Just as she’d expect from a man like him. Everything about Maddox screamed alpha male. Strong, take-charge...masculine.
When it was ready, she filled his mug. He blew on his coffee for a moment, and she gestured toward the pine table and sank into a straight chair. He joined her, still silent, as if he knew she needed time to pull herself together.
Finally she shoved her hair from her eyes, took a deep breath and began. “Thad suggested we elope yesterday,” Rose said. “Since neither of us have family that we’re close to, I agreed.”
“You were anxious to get married?”
She nodded, although heat flooded her cheeks. Why did men make it sound as if women were desperate to get married? “I thought he loved me, that we were going to build a life together.”
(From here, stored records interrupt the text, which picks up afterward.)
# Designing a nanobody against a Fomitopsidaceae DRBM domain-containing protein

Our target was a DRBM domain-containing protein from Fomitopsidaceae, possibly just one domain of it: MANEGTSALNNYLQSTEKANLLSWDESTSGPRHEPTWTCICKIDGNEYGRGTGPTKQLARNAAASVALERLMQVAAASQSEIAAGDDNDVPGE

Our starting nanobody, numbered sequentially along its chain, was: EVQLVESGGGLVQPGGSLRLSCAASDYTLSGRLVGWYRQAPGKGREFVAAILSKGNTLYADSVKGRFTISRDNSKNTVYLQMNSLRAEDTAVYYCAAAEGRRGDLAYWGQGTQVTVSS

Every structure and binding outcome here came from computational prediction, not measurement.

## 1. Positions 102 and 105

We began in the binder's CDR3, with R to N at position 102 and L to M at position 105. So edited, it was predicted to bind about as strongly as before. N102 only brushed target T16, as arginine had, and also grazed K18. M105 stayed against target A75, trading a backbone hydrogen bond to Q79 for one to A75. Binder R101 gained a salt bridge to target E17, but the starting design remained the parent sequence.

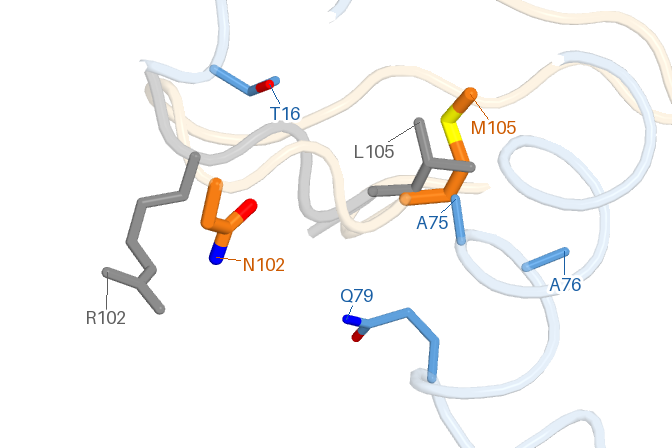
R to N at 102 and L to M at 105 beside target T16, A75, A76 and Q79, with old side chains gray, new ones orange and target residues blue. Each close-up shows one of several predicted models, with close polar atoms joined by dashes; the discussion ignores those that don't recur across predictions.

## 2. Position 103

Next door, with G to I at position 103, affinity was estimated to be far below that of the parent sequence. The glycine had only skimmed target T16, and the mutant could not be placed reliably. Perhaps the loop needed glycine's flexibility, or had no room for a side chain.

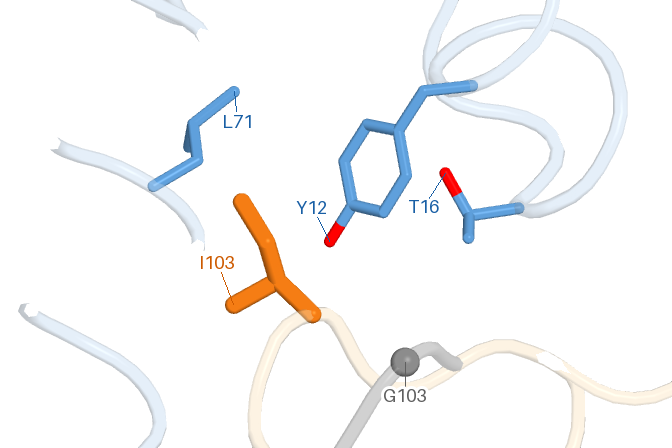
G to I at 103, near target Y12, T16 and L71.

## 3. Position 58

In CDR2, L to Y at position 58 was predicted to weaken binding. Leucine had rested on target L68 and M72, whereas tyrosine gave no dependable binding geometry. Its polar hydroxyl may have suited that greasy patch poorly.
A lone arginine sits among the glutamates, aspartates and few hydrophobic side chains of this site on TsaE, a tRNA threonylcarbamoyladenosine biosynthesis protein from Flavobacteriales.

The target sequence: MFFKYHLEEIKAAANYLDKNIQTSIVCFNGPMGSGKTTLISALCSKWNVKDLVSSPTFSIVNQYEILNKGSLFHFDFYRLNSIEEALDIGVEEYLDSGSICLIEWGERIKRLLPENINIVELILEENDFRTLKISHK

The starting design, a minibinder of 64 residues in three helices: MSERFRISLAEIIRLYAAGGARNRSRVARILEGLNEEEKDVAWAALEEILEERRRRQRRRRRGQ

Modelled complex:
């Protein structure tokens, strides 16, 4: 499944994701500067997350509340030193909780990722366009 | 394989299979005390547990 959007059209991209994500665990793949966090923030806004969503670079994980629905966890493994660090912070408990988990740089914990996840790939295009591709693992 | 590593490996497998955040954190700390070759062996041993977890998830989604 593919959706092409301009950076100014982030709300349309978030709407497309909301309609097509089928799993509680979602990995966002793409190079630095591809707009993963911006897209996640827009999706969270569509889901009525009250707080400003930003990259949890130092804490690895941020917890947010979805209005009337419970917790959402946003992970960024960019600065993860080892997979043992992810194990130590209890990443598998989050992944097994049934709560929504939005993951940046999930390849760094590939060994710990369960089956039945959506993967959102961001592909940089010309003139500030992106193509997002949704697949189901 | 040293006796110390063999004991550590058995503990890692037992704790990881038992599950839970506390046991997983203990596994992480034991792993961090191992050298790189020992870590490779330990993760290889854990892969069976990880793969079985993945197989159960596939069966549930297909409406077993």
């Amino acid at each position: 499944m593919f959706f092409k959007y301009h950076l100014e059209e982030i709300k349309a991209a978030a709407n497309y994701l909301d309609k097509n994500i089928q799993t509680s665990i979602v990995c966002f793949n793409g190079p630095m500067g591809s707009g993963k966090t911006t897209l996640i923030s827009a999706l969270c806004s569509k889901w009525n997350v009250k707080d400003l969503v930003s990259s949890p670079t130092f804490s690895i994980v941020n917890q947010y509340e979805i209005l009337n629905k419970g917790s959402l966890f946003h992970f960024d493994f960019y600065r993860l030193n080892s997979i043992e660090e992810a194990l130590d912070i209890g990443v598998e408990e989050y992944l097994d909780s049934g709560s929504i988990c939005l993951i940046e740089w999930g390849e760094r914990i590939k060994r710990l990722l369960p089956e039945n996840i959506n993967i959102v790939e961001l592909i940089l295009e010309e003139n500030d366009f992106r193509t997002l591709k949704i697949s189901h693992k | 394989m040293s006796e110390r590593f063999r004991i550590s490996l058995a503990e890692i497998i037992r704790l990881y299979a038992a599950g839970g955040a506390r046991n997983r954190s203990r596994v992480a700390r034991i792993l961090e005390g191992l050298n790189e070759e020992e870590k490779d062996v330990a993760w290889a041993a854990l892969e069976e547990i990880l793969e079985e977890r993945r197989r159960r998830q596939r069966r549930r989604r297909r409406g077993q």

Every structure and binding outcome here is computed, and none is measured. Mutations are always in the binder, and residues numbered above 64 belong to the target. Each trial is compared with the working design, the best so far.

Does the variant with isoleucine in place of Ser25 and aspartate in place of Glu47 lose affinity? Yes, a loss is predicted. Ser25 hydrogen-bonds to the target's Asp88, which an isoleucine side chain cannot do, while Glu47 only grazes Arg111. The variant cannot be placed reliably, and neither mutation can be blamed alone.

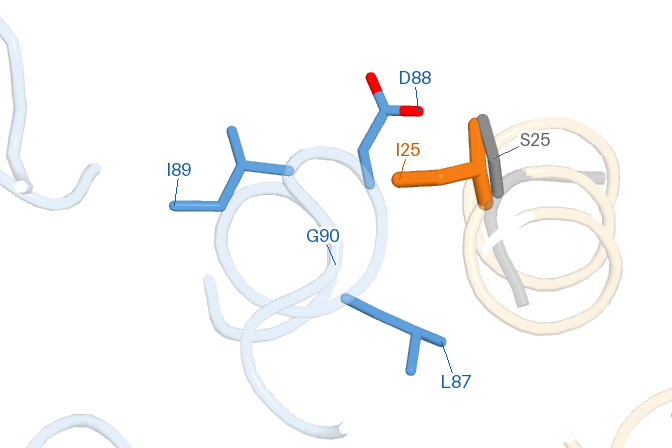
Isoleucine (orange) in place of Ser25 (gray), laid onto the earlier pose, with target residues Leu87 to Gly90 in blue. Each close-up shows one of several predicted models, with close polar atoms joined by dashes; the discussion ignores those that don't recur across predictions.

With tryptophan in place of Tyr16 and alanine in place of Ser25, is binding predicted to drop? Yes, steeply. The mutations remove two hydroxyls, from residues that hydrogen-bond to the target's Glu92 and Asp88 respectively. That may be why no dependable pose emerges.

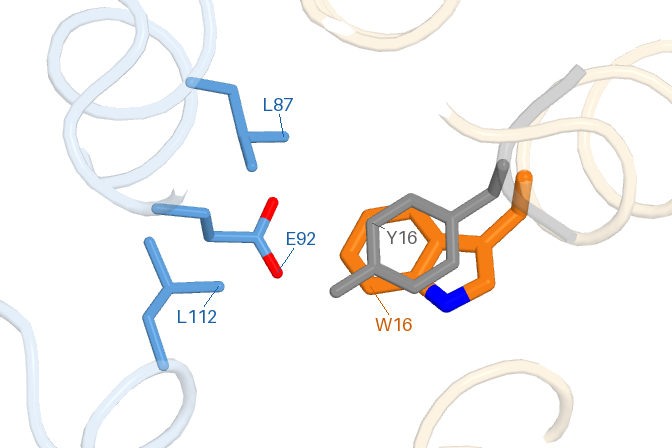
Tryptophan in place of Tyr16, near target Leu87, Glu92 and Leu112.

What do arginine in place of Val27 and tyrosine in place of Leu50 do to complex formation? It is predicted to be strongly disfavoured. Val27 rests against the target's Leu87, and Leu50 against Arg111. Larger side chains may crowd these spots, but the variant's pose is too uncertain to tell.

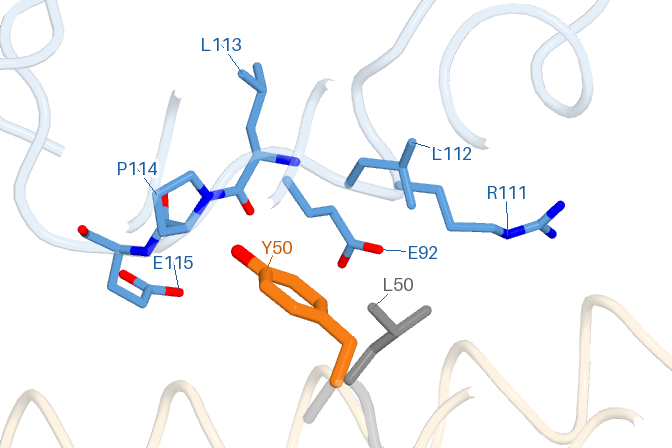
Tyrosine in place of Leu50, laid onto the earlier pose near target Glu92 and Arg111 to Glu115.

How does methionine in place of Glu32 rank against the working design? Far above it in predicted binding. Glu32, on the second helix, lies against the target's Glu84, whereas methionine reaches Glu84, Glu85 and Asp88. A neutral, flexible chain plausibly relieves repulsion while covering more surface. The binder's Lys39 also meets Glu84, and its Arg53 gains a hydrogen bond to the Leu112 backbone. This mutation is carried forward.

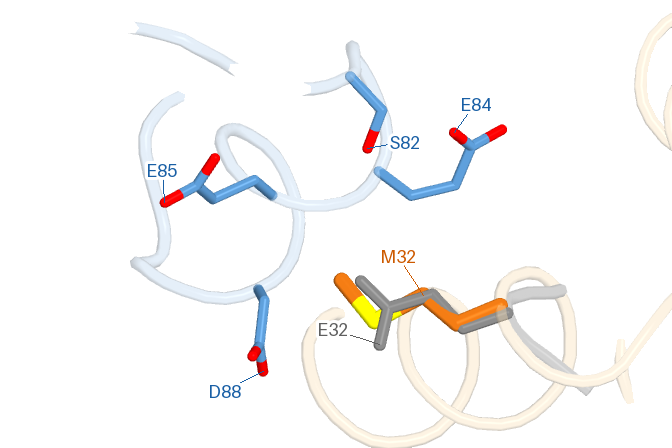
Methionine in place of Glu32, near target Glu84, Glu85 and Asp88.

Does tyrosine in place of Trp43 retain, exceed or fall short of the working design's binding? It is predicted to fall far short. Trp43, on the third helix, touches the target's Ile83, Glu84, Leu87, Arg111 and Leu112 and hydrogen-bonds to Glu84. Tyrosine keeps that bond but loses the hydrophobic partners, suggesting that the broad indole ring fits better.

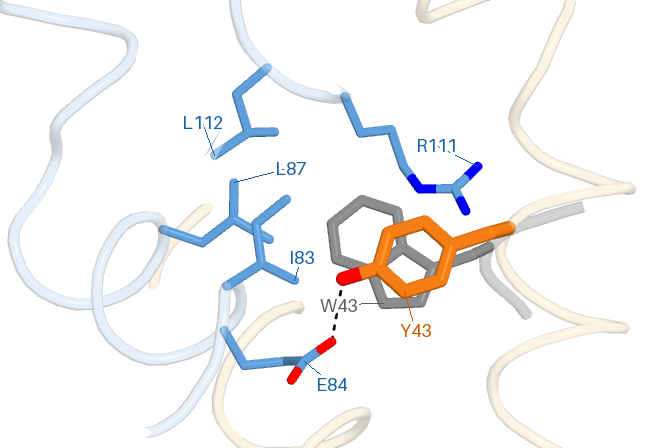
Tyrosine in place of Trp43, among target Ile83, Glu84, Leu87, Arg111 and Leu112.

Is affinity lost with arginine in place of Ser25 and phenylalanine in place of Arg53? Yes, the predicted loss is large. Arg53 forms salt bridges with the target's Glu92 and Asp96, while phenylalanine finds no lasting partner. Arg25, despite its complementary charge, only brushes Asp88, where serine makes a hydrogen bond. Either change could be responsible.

His jaw tightened. “Go on.”
“We decided to go to Cheyenne for the ceremony, but on the way Thad said he knew this private little place off the path, that we could spend the night and have a romantic evening before the wedding.”
“So you went to this cabin?”
“Yes.” Rose sipped her coffee, tidbits of the last twenty-four hours taunting her. Little things that at the time had seemed insignificant, or even thoughtful, now took on a sinister meaning.